(Items from a data source)
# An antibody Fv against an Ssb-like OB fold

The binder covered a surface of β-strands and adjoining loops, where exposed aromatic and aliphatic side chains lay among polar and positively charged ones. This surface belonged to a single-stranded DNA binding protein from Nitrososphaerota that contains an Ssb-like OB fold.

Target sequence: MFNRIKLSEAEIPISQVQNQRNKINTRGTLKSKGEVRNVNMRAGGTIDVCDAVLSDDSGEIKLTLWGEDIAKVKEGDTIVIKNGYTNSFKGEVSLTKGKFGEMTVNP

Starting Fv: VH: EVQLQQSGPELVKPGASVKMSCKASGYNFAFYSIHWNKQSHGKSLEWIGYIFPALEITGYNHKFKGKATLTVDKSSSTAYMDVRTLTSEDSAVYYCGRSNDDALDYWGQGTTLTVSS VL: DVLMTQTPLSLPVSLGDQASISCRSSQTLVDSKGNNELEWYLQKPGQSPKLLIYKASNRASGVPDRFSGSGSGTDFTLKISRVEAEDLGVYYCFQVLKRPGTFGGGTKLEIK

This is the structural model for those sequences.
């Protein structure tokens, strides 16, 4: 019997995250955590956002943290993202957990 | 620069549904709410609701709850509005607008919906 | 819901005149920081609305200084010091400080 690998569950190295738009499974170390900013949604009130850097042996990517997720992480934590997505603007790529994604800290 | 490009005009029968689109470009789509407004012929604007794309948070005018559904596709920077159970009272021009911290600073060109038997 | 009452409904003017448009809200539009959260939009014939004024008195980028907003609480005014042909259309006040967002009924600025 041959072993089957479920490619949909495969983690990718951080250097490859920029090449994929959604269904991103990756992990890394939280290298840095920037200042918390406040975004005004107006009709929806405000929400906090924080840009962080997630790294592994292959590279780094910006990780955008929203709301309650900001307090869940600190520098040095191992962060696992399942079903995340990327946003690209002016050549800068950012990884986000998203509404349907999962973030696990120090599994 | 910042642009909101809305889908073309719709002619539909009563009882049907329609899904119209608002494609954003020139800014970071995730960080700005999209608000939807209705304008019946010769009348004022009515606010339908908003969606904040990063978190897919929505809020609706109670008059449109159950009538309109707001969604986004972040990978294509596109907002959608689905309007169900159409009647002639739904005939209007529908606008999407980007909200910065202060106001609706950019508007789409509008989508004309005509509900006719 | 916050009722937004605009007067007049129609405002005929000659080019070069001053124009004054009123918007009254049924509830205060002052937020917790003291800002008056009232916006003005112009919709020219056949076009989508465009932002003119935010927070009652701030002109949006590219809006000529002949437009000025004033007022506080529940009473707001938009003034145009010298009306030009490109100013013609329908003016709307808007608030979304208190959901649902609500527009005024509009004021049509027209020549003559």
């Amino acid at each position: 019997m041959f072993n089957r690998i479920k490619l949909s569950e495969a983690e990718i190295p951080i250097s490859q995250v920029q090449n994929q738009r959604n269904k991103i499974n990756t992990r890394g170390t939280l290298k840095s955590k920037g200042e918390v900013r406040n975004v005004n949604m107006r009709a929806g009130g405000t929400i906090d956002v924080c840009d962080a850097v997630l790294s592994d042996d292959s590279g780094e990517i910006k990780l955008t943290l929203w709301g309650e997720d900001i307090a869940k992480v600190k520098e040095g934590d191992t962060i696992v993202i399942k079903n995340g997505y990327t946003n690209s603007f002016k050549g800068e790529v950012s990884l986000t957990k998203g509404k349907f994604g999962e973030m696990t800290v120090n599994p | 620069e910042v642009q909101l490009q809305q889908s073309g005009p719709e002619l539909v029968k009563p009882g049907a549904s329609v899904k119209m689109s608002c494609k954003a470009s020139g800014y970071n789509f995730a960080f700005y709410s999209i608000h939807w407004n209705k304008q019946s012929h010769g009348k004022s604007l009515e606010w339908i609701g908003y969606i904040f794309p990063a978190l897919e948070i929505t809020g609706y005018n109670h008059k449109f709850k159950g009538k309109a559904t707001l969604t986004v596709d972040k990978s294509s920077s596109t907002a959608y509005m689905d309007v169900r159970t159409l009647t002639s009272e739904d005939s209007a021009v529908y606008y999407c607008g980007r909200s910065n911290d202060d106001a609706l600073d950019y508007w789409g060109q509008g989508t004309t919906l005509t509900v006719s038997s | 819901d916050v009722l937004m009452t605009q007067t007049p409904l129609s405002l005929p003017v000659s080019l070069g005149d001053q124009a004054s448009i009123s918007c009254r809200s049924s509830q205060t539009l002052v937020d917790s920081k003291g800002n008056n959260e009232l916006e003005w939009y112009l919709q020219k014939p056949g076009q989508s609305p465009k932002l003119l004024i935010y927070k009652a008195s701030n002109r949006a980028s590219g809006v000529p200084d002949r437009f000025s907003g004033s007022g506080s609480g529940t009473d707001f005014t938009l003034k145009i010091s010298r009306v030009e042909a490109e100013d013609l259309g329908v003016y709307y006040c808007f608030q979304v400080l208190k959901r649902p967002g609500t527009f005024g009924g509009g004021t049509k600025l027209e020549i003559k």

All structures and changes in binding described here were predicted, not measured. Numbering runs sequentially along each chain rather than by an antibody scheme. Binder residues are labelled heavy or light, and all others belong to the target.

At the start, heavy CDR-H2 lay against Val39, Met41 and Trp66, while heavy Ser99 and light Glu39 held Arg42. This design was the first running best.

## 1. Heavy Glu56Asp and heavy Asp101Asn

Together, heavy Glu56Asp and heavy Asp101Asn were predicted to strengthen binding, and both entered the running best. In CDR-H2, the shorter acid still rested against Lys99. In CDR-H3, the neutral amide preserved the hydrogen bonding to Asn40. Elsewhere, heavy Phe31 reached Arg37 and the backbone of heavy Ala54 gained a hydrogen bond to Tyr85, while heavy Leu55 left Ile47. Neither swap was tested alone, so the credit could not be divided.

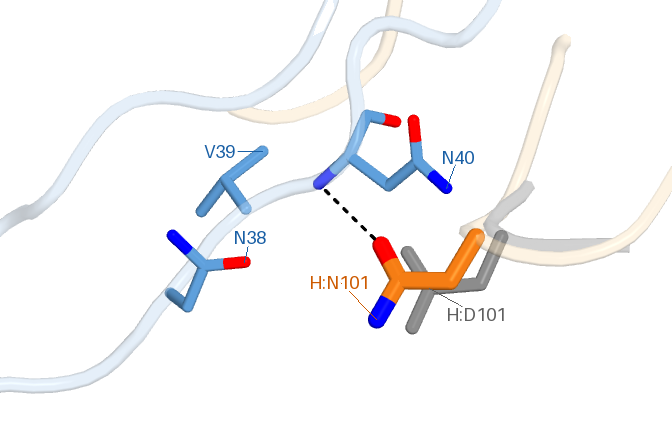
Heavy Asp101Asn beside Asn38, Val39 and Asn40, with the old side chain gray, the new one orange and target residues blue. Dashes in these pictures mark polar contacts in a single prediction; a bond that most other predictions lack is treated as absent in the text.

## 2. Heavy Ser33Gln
---
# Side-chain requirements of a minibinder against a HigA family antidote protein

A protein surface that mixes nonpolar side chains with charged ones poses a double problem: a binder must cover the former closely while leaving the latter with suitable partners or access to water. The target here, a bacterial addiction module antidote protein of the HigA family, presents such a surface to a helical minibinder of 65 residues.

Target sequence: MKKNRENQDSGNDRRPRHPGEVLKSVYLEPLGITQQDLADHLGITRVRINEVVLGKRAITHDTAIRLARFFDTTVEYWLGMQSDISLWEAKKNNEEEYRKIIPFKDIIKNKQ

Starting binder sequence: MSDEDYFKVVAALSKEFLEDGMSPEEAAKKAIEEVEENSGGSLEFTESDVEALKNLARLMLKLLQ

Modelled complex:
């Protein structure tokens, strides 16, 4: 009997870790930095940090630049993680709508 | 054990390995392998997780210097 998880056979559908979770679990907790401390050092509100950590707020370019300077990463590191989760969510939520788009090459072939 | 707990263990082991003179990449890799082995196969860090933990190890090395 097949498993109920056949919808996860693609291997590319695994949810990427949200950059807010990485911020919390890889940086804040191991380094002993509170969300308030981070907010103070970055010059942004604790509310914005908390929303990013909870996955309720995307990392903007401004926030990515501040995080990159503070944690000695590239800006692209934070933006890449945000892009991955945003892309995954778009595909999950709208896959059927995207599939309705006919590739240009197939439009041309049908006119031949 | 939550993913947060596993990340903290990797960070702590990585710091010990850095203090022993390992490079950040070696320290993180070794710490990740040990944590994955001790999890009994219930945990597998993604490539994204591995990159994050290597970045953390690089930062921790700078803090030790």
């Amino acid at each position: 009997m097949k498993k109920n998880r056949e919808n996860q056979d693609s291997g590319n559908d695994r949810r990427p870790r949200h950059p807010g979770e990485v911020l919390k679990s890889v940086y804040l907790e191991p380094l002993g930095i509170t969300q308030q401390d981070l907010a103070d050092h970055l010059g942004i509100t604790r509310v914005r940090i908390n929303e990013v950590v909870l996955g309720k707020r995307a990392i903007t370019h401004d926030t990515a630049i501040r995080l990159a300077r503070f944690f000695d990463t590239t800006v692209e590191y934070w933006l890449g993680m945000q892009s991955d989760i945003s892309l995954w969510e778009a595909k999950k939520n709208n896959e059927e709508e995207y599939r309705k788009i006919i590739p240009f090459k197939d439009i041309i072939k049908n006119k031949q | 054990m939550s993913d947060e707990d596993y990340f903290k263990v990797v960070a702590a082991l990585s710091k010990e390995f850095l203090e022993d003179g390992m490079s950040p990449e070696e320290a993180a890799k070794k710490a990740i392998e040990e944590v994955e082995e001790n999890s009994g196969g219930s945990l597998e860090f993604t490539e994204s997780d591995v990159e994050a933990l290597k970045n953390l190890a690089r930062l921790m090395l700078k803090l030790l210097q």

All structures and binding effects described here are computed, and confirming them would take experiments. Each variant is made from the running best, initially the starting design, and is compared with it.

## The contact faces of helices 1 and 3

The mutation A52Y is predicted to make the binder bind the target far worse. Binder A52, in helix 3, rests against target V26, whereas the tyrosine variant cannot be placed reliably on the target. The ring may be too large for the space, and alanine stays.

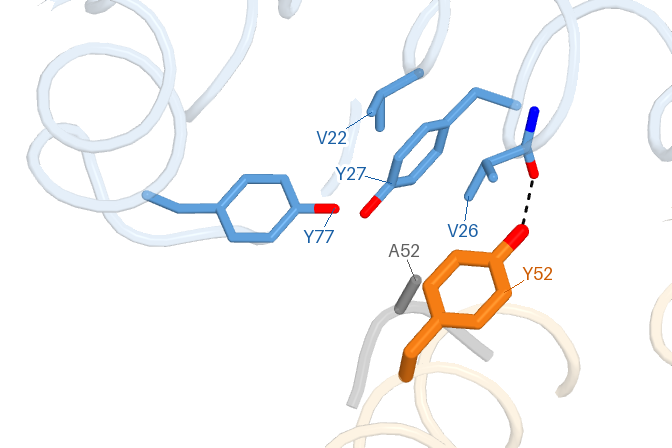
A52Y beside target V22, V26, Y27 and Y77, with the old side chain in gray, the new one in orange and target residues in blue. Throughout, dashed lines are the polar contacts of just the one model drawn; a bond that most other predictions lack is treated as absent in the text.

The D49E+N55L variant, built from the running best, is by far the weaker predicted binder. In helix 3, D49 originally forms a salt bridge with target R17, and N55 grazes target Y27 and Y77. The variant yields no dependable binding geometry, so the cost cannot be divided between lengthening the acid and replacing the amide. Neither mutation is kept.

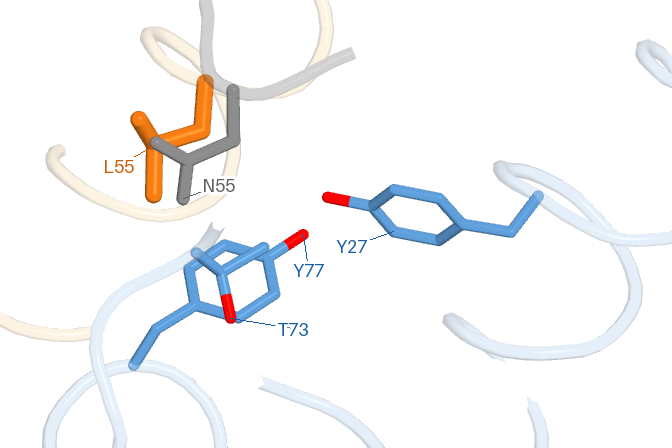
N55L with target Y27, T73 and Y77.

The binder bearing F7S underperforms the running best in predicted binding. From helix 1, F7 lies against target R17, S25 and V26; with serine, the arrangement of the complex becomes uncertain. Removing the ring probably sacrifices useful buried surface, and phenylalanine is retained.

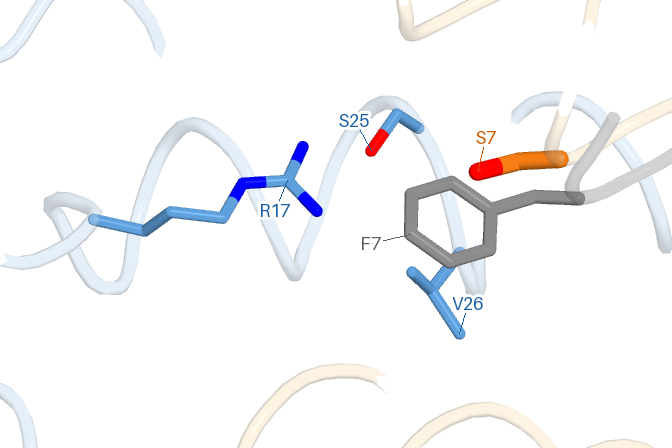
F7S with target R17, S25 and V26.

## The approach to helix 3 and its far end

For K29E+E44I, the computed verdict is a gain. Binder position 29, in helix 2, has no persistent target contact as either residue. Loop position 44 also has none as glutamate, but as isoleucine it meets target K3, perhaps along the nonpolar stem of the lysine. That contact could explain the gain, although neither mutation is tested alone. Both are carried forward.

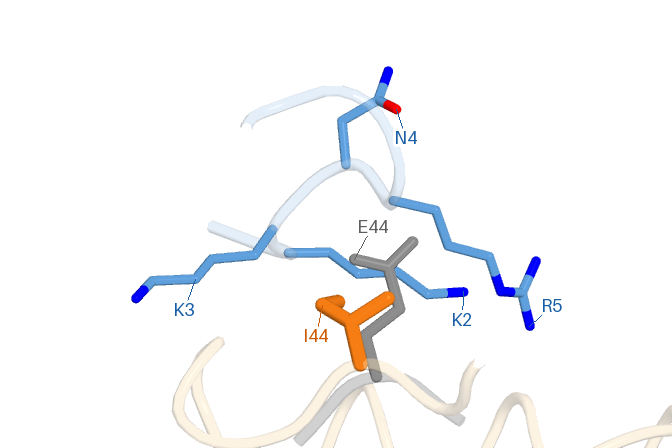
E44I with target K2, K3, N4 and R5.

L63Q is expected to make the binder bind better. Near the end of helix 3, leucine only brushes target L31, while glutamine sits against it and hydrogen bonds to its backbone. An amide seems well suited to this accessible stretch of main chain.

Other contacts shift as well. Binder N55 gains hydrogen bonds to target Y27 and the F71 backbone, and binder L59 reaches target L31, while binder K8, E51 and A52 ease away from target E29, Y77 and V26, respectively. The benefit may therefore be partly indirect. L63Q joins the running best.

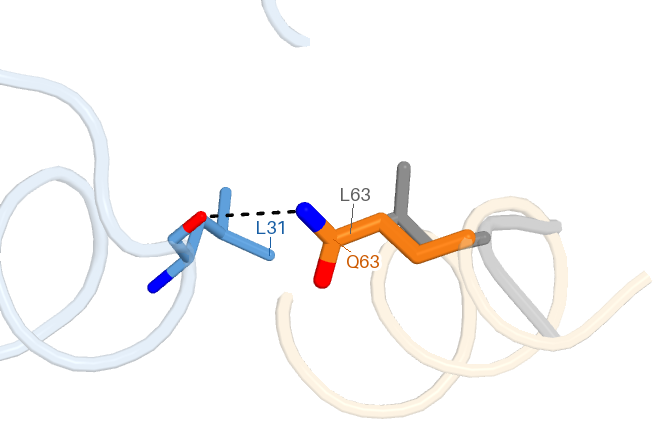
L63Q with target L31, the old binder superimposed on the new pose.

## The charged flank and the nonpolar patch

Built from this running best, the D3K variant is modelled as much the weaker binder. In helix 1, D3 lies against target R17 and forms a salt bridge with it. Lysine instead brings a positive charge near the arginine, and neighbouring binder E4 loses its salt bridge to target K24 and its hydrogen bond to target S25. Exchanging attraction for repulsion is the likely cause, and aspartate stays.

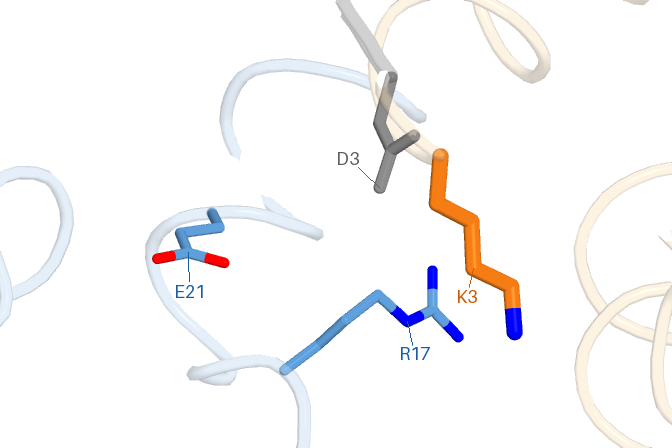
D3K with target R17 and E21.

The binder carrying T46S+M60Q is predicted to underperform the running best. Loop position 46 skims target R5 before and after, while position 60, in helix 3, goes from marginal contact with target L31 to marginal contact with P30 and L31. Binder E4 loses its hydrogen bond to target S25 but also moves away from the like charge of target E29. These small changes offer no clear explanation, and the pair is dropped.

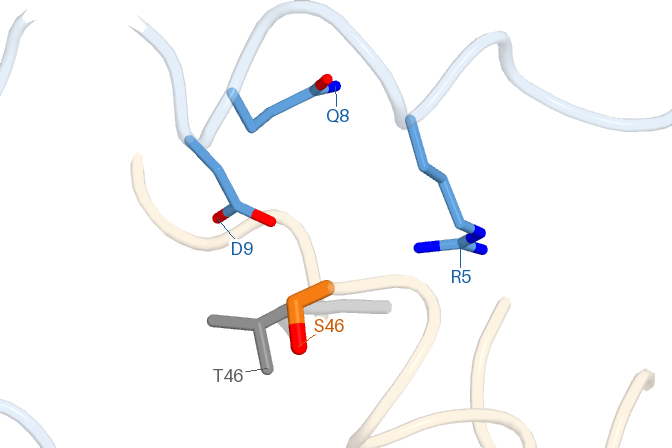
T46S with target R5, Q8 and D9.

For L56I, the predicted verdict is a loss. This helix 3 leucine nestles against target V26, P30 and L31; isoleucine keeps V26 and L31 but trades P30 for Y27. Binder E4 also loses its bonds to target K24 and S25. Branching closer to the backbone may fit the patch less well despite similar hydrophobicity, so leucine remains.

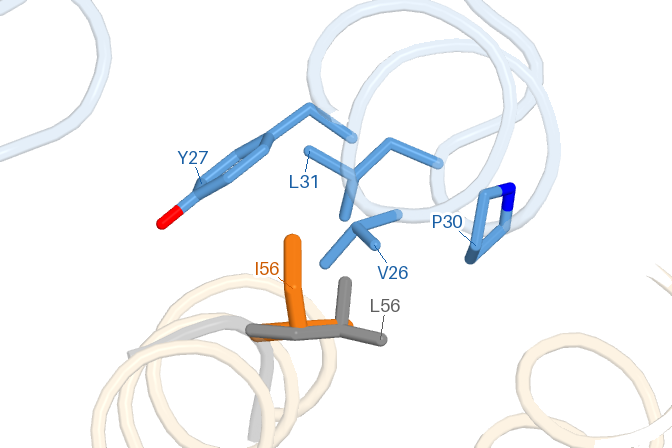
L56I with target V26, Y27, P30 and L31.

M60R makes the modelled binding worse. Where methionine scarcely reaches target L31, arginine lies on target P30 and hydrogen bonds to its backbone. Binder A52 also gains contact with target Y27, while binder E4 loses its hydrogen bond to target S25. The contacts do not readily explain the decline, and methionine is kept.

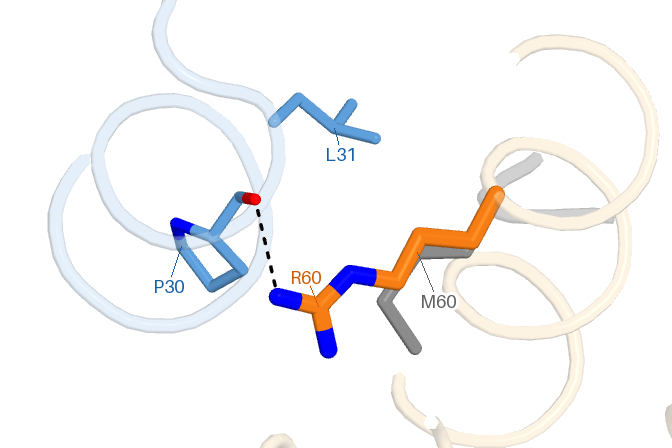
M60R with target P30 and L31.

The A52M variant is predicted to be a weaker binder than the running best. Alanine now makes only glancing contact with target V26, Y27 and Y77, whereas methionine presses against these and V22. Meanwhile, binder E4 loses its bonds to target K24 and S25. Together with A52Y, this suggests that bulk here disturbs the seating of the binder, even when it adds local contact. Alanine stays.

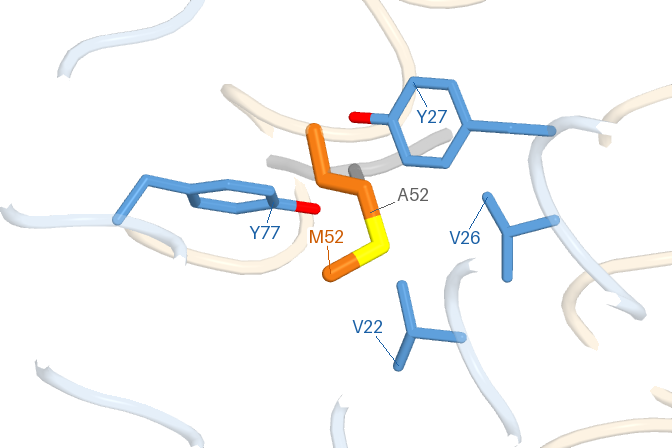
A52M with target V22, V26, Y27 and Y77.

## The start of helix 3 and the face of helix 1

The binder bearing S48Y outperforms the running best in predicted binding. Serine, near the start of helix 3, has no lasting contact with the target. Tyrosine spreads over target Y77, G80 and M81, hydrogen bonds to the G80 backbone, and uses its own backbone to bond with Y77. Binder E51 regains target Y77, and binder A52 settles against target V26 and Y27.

Task goal. Search the data above for the string "antibody" and return every line that has it.

Written solution.
# An antibody Fv against an Ssb-like OB fold
All structures and changes in binding described here were predicted, not measured. Numbering runs sequentially along each chain rather than by an antibody scheme. Binder residues are labelled heavy or light, and all others belong to the target.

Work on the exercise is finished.